Work instructions ->
Go over the data and copy out each line with "first" in it.

= = =

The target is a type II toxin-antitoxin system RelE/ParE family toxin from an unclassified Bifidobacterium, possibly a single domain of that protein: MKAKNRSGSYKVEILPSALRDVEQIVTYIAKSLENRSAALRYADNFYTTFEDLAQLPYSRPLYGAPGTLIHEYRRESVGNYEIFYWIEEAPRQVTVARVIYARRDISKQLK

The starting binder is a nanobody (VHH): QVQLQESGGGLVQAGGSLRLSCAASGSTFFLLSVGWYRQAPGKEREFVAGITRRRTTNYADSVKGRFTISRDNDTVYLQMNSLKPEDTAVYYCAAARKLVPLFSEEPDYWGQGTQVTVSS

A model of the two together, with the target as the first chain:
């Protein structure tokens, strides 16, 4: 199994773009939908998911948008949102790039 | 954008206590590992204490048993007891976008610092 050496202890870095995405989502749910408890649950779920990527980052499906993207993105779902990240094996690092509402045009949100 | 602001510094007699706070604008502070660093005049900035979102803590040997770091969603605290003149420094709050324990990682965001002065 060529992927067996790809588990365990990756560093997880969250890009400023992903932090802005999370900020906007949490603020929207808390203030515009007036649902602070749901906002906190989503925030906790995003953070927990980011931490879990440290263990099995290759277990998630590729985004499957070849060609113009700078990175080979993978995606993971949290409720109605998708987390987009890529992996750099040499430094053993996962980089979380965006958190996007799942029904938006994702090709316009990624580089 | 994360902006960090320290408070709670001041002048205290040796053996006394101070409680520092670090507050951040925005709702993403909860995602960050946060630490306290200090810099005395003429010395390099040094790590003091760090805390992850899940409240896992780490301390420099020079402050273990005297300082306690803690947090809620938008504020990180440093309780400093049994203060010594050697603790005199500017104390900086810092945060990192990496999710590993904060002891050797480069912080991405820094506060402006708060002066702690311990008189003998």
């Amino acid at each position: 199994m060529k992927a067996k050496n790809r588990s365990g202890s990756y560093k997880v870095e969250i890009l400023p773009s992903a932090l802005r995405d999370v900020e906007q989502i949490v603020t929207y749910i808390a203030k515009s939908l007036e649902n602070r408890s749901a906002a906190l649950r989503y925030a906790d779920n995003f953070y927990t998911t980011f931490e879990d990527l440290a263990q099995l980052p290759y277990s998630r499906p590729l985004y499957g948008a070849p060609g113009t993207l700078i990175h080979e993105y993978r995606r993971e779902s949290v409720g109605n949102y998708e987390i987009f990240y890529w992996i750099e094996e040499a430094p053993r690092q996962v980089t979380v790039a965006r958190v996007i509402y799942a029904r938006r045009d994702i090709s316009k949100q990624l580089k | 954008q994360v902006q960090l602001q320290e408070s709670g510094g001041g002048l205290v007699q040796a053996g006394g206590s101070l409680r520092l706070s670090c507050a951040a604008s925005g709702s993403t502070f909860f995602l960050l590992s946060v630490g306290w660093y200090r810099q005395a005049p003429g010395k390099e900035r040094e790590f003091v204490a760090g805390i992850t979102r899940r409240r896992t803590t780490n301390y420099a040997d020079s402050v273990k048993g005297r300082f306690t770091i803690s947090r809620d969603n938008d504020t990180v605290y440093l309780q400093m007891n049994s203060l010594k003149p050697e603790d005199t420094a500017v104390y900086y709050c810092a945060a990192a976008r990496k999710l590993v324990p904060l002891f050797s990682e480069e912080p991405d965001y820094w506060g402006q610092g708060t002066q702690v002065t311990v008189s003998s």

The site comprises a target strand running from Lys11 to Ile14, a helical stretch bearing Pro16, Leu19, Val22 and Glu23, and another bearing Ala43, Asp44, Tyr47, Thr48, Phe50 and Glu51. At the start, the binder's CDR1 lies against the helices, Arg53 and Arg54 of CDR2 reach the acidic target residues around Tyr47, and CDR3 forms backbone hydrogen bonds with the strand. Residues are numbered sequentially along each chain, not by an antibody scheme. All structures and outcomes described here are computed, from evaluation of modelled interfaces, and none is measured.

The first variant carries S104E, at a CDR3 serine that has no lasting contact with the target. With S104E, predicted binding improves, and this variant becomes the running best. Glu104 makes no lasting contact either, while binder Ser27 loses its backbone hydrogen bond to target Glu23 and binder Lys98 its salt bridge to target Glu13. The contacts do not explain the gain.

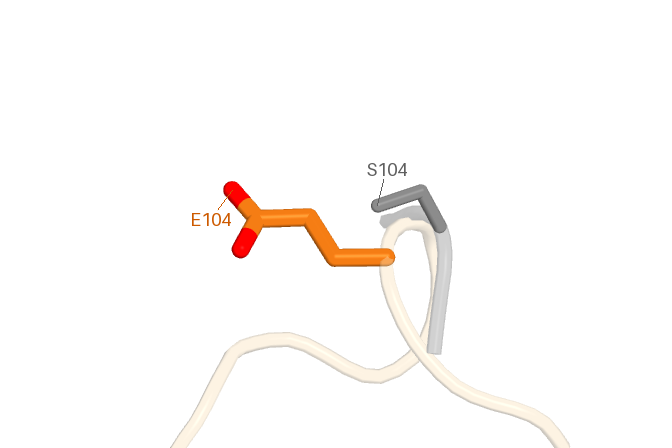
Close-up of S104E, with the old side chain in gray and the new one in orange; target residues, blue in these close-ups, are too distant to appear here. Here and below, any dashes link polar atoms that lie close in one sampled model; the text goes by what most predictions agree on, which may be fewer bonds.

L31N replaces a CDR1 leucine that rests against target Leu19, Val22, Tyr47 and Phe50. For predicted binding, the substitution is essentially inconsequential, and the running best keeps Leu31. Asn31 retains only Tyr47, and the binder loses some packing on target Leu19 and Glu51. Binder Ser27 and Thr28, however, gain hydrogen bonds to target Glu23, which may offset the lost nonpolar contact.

= = =

Finished task ->
A model of the two together, with the target as the first chain:
The first variant carries S104E, at a CDR3 serine that has no lasting contact with the target. With S104E, predicted binding improves, and this variant becomes the running best. Glu104 makes no lasting contact either, while binder Ser27 loses its backbone hydrogen bond to target Glu23 and binder Lys98 its salt bridge to target Glu13. The contacts do not explain the gain.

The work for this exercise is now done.